The two biggest beasts in Jersey’s recent economic history roam the pages of Connect this month. There have not been many pound notes rustling through the Island’s tills since the Second World War which haven’t been derived from either the finance or the tourism industries. But grouping the diverse set of markets, products and services which each represents into one collective term – ‘finance’, for example – is deceptive. You can put a label on it, and call it an industry; but only in the same way that ‘the environment’ includes grasses, trees, flowers, air quality and the beach.
Actually, our economy is a complex web of inter-related services, relationships, products and structures, which collectively work together to generate the Island’s prosperity. It might be convenient to put an industry in a cage and stab it (let’s take Deputy Montfort Tadier and the ‘trust industry’, for example), but to do so rather ignores the fact that it is actually a living part of the whole; and to borrow Gerald Durrell’s famous analogy, if you tear a hole in one part of the web, you disturb every single strand.
But that’s not to say we should be so scared of disturbing the equilibrium that very little is ever changed, and the Island gradually, (achingly slowly at first, but quickening all the time), slips further and further off the pace. Or so complacent in the Island’s ability to prosper, that creating change is just too much effort.
The feedback we get at Connect is that many businesses, particularly traditional retailers in St Helier, are now holding on by the ends of their fingertips, as the firm trading grounds fall further away beneath their feet.
Prosperity is possible, but only if all the players on the stage realise that the scene has changed; and that realisation cuts across public and private sectors alike, making previous divisions essentially redundant. ‘What can you do to make the Island more prosperous?’, is the only question worth asking.

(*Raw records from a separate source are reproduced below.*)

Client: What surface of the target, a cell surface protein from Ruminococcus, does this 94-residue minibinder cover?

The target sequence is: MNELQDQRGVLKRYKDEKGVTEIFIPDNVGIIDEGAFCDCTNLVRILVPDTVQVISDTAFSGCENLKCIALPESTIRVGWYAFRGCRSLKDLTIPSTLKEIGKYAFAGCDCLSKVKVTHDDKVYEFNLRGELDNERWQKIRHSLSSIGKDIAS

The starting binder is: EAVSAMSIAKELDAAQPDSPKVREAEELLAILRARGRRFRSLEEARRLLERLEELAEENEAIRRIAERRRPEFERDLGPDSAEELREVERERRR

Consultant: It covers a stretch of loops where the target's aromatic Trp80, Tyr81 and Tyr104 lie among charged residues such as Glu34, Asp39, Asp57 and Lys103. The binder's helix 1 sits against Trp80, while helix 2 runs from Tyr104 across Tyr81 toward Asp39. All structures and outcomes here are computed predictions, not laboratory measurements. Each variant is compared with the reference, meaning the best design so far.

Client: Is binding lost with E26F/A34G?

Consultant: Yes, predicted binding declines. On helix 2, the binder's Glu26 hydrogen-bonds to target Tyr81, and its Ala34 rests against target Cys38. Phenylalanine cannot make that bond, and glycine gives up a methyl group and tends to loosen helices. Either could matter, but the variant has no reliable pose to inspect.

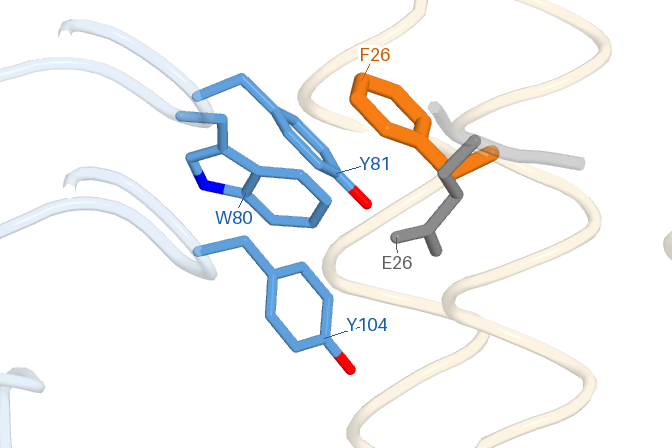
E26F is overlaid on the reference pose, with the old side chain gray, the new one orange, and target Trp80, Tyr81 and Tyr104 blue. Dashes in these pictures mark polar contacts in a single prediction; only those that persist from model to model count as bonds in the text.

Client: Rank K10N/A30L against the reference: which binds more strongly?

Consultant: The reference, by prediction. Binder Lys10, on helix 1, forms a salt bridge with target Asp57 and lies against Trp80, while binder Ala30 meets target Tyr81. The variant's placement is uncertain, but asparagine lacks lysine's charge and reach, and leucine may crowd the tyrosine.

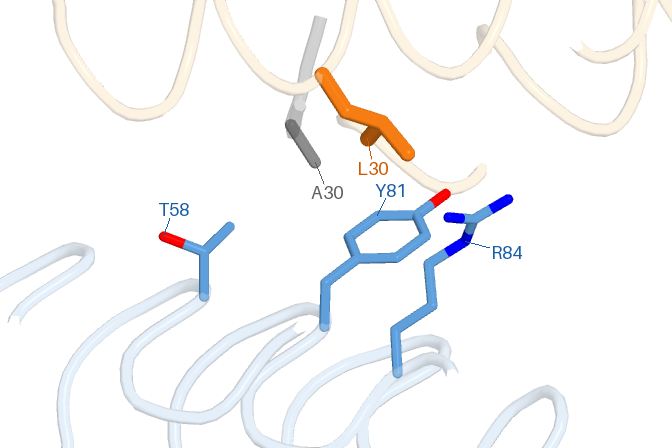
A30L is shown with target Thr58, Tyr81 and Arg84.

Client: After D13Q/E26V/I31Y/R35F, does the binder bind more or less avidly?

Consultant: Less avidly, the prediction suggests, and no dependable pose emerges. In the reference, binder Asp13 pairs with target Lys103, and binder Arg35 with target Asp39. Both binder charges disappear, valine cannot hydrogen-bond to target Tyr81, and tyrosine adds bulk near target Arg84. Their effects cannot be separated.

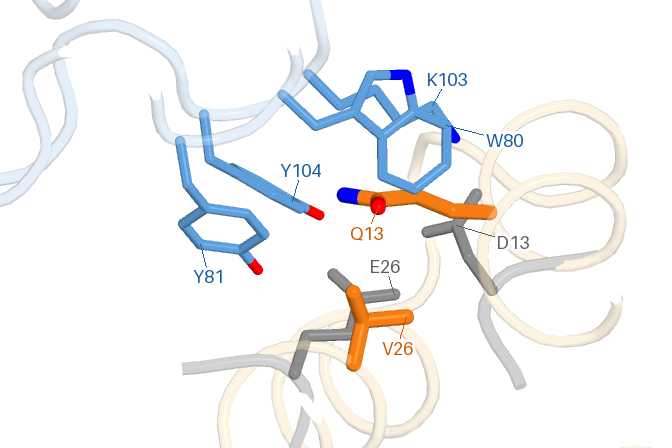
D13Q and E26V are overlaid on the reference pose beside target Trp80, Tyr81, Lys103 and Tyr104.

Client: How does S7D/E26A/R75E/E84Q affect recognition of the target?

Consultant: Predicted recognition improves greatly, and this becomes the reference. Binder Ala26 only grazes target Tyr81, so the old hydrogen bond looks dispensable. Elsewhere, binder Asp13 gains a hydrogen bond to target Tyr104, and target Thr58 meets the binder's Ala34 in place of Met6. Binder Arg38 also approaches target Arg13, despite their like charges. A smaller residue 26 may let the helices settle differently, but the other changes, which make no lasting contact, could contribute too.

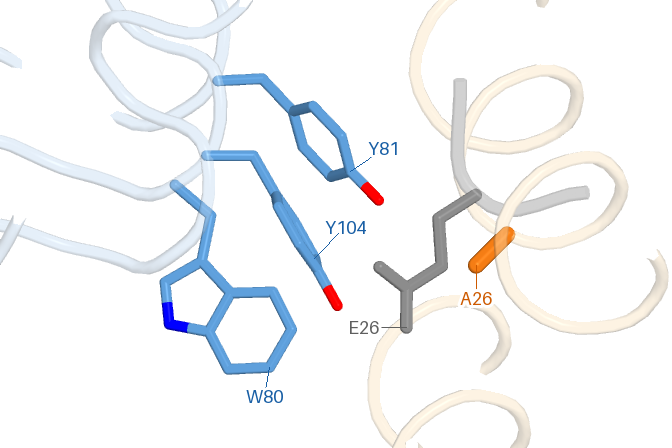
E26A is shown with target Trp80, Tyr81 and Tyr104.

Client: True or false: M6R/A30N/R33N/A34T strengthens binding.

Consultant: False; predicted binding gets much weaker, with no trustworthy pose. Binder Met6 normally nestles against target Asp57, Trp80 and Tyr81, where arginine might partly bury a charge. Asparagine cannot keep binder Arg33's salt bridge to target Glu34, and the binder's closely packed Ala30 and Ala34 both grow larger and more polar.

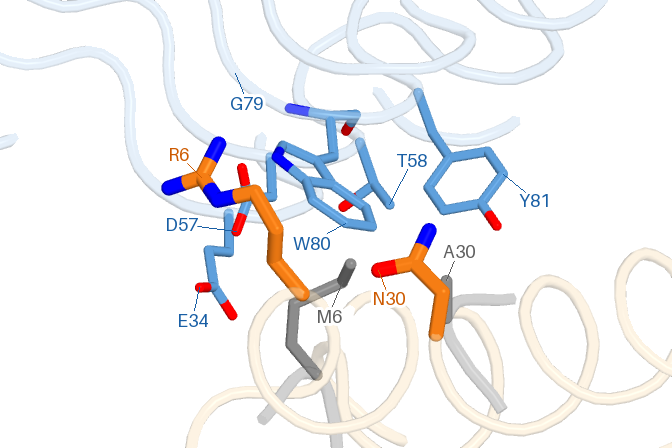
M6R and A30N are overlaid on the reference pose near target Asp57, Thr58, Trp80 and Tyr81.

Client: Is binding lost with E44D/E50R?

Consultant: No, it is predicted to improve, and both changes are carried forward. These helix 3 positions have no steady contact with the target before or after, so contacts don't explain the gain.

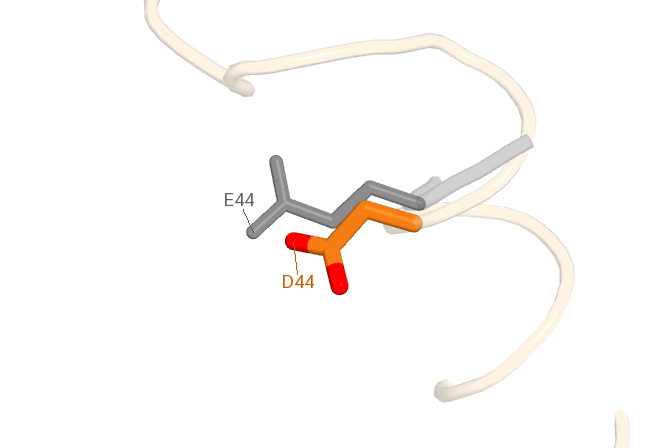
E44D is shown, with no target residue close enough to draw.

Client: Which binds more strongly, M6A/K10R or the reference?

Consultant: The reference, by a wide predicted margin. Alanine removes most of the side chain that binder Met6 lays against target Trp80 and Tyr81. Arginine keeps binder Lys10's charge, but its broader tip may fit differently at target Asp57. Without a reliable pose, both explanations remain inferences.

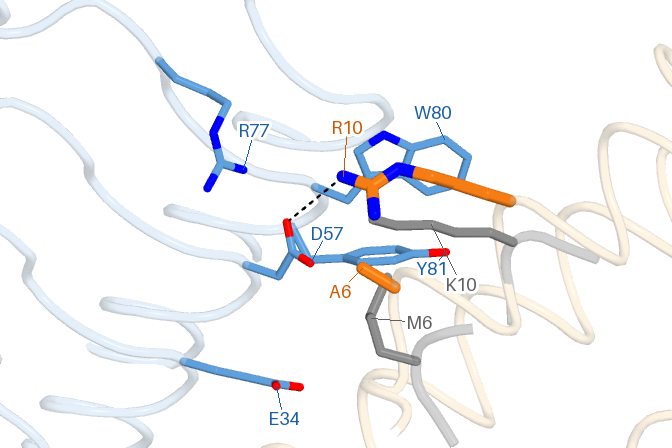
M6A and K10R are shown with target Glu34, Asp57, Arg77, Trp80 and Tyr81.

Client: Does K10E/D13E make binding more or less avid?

We need to act now to create the economy we want to have. And that’s ‘create’; not ‘legislate’ or ‘regulate’. Simply hoping that one day we will all wake up, (realise that the last five years have just been a worsening dream) and actually the recession is over (Hurray! Cue celebrations...) and we’re back to 2008 – seems further into the realms of fantasy than the Wizard of Oz.
This edition of Connect looks at a way forward within both the financial and tourism sectors; but as ever, having the idea is only the first step. It is nothing without a willingness to act.